To join the New Mexico Genealogical Society, click on this link, print out and complete the form and send it with your membership fees to the address on the form.

This journal is a good one. This is what you will find in this quarter's issue:

* "Esquipula Fresquez: A Private in Company E, New Mexico Cavalry" by Virginia Sanchez. From the article: "On November 20 [1861], twenty-three year old Esquipula Fresquez from El Llano Precinct in Peñasco, enlisted from an average three-month term in the New Mexico First Militia Infantry Regiment under Lt. Colonel Diego Archuleta and Captain Gabriel Vigil." The article includes copies of the muster roll cards for this soldier and a list of descendants going back four generations.
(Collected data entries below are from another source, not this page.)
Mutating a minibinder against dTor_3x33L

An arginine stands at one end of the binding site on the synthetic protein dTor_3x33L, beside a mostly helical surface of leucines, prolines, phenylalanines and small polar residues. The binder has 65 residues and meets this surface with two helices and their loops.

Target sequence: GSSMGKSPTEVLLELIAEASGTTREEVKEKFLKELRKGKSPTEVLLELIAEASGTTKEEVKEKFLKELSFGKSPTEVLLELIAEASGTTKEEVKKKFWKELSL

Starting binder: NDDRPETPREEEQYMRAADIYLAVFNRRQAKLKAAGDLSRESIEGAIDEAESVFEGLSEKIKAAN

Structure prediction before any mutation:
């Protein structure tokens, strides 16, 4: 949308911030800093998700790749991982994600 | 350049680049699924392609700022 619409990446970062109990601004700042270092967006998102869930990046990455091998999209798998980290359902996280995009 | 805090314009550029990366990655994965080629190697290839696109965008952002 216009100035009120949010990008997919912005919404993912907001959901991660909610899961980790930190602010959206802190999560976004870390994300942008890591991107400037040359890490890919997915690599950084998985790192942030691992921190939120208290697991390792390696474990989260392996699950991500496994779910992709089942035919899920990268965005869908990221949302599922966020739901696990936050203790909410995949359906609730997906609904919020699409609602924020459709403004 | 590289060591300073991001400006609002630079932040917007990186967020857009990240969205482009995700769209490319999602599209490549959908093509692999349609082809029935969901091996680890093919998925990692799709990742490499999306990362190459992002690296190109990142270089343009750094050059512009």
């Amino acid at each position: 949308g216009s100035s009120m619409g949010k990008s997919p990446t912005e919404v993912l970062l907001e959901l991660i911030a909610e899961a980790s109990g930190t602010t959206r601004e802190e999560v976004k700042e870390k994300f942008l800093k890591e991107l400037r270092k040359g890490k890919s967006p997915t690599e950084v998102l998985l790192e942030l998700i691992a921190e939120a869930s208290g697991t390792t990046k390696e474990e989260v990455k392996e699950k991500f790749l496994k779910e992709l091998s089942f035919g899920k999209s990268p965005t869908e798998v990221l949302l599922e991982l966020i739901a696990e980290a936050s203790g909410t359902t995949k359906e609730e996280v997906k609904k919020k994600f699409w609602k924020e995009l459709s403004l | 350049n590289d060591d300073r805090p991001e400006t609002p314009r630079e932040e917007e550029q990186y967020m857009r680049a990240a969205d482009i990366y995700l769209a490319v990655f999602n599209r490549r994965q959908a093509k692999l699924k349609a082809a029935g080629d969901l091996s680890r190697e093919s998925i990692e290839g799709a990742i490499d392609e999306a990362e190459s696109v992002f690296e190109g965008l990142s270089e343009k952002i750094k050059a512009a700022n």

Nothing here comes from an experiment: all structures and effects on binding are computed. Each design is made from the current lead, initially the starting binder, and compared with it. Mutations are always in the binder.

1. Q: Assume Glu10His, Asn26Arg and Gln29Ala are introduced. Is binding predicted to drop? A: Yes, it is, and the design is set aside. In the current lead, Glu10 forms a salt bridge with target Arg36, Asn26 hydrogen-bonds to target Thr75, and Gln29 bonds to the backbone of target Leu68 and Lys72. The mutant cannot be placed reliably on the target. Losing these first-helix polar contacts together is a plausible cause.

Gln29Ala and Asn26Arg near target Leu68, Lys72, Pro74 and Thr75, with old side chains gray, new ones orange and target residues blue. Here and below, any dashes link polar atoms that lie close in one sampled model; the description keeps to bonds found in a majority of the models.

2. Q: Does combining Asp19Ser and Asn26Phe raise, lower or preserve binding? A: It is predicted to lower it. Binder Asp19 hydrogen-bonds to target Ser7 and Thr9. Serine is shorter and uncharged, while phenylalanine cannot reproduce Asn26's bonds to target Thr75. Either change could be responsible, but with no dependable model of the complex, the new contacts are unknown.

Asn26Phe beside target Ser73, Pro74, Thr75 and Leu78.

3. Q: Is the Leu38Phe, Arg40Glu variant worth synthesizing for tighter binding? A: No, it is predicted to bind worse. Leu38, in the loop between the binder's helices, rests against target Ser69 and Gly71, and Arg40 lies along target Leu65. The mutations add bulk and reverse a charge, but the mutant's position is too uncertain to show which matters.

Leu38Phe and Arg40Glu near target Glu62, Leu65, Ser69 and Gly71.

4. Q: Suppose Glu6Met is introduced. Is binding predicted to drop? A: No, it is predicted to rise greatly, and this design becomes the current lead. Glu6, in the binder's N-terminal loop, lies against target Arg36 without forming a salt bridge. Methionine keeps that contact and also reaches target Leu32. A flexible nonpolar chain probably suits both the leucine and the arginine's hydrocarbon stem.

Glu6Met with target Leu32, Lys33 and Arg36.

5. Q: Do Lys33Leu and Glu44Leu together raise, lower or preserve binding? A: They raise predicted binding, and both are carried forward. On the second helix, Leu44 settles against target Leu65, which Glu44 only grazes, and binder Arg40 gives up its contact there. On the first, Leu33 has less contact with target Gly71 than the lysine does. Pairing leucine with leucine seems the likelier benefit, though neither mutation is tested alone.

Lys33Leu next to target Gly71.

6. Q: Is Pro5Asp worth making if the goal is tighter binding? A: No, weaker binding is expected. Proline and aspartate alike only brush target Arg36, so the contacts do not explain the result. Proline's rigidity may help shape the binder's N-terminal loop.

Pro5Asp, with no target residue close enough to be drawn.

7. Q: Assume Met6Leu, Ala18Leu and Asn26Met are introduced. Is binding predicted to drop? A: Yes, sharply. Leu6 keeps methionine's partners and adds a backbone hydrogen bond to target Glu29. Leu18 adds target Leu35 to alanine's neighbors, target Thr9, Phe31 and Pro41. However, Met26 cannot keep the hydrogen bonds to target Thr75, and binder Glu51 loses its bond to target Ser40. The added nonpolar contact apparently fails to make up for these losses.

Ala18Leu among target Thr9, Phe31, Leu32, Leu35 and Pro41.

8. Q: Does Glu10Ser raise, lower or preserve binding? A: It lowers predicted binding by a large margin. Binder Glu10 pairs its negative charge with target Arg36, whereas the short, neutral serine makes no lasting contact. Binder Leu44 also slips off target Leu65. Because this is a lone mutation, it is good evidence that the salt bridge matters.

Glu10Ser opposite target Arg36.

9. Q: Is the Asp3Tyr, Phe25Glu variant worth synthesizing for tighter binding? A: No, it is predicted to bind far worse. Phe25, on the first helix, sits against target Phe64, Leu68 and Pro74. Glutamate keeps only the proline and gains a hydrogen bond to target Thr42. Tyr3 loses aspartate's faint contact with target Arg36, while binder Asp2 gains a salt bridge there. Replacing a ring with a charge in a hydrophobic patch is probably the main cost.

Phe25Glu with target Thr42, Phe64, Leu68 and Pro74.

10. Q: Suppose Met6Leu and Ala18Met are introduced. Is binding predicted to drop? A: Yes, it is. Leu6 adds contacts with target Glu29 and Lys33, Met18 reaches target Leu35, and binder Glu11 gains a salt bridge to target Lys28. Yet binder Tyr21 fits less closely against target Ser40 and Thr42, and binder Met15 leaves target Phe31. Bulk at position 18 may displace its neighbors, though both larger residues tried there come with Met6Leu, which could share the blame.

* "Francisco Martin - Civil War Soldier: When a Pension Application tells a Family Story" by Nancy Anderson and Patricia Sanchez Rau. From the article: "Francisco Martin, also known as Francisco Martinez, as born on February 20, 1840, in Taos, New Mexico, the son of Jose Dolores Martin and Teodora Candelaria. Not much is known about his ealy life, but at some point before 1862, the family moved to Las Animas County, Colorado." The article includes a transcription of a Pension Investigation. The outcome of that application has a "surprise twist" at the end.

* "Richard Yeaman (1834-1875), His Life and Travels" by William A. Quiqley (aGGNephew). This is a story of a Canadian family that joined the LDS church, moved to Illinois and were part of the forced exodus from Nauvoo. By 1860, Richard Yeaman went to California and became a miner. Later, he joined the Union Army and became part of the California Column that came to New Mexico.
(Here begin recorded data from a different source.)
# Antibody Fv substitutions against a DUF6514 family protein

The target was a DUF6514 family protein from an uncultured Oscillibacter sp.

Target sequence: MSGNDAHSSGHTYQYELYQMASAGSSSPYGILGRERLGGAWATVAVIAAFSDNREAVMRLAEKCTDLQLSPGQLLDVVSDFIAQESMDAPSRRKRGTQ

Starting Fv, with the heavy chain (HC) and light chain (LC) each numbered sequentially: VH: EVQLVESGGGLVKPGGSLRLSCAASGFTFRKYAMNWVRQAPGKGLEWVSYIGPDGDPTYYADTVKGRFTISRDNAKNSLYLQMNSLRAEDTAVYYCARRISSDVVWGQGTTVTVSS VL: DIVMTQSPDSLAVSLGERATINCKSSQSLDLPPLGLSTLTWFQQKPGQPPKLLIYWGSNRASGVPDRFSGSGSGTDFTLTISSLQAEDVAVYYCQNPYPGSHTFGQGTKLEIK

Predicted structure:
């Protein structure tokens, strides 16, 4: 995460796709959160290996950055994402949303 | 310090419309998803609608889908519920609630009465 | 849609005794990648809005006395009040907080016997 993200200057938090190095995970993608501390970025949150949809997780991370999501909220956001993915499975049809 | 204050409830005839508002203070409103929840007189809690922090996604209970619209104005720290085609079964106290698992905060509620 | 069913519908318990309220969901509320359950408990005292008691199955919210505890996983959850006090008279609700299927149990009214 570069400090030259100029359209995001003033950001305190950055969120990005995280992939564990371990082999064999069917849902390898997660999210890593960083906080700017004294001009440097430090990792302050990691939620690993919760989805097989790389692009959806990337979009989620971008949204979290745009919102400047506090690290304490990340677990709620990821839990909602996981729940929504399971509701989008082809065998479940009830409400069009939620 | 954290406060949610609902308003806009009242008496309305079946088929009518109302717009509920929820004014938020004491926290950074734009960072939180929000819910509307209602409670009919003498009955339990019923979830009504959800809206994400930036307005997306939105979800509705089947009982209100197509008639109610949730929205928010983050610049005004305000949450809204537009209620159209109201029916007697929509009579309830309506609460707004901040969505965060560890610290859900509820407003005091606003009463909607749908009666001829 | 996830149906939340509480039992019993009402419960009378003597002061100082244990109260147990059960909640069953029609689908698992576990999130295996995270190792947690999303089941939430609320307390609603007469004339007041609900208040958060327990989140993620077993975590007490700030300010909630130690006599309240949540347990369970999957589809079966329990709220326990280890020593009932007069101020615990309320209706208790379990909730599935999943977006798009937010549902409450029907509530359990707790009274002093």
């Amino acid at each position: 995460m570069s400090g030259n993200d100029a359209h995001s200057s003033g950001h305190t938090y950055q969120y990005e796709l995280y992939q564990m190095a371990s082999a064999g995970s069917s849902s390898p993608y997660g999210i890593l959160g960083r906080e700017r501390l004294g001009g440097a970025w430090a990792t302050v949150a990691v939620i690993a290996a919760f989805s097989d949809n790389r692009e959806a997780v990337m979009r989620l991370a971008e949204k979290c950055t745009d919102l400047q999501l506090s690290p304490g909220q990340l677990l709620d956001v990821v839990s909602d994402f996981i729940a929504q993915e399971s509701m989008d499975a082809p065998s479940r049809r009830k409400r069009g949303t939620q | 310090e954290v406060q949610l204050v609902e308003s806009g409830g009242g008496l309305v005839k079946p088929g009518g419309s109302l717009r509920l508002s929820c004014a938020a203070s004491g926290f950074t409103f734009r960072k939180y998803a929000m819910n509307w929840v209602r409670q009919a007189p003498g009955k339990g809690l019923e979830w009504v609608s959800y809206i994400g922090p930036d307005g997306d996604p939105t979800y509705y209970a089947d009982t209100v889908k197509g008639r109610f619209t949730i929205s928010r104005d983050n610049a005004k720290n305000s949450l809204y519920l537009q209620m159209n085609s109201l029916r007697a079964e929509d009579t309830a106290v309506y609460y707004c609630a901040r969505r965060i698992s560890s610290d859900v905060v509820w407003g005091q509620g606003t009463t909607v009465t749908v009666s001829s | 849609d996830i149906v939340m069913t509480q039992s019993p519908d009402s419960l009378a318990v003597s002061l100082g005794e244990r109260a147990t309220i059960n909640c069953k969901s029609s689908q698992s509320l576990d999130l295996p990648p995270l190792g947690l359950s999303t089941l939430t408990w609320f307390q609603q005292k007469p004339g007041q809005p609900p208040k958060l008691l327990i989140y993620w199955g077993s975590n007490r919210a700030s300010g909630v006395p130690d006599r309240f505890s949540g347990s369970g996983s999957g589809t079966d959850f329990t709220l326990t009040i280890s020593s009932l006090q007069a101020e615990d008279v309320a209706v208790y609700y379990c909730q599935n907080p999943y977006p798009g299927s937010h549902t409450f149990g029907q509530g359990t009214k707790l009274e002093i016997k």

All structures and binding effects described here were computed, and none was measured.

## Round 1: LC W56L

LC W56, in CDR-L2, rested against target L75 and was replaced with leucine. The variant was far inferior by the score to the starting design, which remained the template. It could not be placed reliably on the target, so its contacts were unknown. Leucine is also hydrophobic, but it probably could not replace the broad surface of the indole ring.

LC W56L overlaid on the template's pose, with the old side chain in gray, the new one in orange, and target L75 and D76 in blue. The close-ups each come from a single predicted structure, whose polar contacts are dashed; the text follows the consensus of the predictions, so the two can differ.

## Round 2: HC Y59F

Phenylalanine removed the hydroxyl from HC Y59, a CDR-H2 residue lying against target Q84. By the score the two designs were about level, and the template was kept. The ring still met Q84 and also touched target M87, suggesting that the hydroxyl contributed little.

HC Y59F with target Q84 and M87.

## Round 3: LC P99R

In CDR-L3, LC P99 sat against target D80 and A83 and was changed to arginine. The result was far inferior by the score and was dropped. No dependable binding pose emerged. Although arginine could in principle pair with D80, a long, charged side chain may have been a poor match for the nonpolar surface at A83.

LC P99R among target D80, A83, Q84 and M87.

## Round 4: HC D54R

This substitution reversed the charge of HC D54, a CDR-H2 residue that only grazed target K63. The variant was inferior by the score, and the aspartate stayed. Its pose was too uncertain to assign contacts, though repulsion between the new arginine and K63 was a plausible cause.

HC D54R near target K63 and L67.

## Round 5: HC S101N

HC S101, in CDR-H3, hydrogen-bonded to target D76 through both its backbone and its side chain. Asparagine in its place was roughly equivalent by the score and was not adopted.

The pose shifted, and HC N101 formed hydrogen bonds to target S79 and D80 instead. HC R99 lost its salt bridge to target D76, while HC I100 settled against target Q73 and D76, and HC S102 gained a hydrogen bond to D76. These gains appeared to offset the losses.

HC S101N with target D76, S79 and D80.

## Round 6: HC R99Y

* "Maria Josefa Maese: Mescalero Rescate" by John H. Gallegos. From the article: "This research paper will chronicle teh amazing rescue of a Mescalero Apache infant from certain death during a raid on a Native American encampment in the Casas Grandes area of the northern Mexican state of Chihuahua in the later part of the 19th century." The article includes an oral history and a genealogy.
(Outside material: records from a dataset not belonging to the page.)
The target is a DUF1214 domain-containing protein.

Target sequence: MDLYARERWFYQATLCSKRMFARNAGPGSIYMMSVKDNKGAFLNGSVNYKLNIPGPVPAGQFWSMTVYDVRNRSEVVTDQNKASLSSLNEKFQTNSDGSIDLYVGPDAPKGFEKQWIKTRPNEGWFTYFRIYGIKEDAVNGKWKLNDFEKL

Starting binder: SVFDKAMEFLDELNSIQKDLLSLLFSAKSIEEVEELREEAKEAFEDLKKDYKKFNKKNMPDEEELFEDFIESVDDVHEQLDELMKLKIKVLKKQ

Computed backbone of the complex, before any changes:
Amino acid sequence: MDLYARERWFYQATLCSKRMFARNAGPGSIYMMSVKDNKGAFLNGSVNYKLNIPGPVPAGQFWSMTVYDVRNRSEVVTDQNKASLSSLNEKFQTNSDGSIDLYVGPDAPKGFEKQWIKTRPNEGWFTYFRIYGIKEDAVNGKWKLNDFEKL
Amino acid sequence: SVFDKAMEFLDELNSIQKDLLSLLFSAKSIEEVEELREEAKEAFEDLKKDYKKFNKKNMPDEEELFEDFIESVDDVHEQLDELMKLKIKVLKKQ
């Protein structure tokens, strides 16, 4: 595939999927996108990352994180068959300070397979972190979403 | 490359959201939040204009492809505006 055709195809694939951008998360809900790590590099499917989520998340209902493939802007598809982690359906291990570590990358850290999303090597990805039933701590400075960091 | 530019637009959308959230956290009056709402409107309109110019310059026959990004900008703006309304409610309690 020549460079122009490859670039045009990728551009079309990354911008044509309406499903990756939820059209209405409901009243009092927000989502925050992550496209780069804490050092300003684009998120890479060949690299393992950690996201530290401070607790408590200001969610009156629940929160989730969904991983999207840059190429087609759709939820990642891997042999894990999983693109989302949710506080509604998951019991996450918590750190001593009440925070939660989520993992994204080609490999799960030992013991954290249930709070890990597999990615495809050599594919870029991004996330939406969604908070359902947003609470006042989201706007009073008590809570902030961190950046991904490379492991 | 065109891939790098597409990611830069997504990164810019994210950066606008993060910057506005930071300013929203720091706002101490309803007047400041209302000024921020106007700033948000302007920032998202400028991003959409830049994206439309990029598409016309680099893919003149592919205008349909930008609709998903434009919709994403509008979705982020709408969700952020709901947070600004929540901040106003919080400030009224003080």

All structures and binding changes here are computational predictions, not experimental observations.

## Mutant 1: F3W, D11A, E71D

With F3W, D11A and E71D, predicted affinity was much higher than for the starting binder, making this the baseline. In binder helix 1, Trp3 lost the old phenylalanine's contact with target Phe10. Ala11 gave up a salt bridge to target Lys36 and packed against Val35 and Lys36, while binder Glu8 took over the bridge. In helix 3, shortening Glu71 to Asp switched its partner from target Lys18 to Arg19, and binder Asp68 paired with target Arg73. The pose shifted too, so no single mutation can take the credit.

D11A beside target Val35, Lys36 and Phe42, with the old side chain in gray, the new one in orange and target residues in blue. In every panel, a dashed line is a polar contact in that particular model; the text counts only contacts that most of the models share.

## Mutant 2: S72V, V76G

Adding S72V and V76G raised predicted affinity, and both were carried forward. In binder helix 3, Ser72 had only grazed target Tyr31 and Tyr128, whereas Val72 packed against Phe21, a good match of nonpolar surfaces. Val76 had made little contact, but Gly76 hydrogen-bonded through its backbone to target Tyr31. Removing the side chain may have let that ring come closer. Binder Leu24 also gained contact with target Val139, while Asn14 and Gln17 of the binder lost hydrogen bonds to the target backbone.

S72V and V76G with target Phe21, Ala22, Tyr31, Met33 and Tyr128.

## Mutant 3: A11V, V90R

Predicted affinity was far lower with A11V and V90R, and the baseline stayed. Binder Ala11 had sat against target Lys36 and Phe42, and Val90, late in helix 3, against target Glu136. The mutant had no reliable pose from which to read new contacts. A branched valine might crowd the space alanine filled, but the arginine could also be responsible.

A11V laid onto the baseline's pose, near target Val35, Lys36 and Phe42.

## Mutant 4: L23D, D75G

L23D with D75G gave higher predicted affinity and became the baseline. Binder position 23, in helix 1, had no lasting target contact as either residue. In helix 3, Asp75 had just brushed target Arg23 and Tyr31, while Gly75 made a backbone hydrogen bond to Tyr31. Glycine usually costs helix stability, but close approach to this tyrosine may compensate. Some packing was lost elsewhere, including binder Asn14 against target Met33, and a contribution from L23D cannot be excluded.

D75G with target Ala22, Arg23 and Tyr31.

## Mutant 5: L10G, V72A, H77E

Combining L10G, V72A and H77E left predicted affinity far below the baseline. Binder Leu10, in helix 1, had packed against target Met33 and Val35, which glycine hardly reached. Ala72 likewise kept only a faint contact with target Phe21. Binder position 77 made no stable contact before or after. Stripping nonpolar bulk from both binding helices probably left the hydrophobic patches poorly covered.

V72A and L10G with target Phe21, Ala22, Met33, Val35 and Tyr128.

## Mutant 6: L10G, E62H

* "The Continuing Saga of Jose Mateo Sandoval" by Nancy Anderson. This is a continuation of an article that Nancy wrote for the March 20102 New Mexico Genealogist. This article includes a listing of descendants and other information on 6 of the children mentioned in the March 2012 article.

16 June 2012

July 21, 2012 NMGS Program - John Kessell


Botts Hall
Albuquerque Special Collection Library
423 Central NE
Albuquerque, NM
(On the corner of Central and Edith) 

Saturday, July 21, 2012
10:30 AM – Noon


The Albuquerque Special Collections Library
and
The New Mexico Genealogical Society

Present
 John Kessell

¡Más Allá!  Don Bernardo de Miera y Pacheco and the 18th-Century Kingdom of New Mexico

From his baptism in northern Spain in 1713 to his marriage in 1741 to Estefanía Domínguez de Mendoza in Chihuahua, we know virtually nothing about Miera y Pacheco.  Yet by the time he died in Santa Fe in 1785 he had expressed himself artistically more notably, worn more hats, drawn more maps, knew  more Indians, and explored more of the Kingdom and Provinces of New Mexico than any vecino before or after him.  He embodied the very soul of eighteenth-century Hispanic New Mexico.

John Kessell, professor emeritus at the University of New Mexico, has written numerous books and articles regarding Spanish Colonial history.  Some of which are:  Kiva, Cross, & Crown, Spain in the Southwest, and Pueblos, Spaniards, and the Kingdom of New Mexico.  In addition to which, he was the primary editor on the Vargas Project, a multi volume work of the correspondence of Don Diego de Vargas and the reconquest of NM.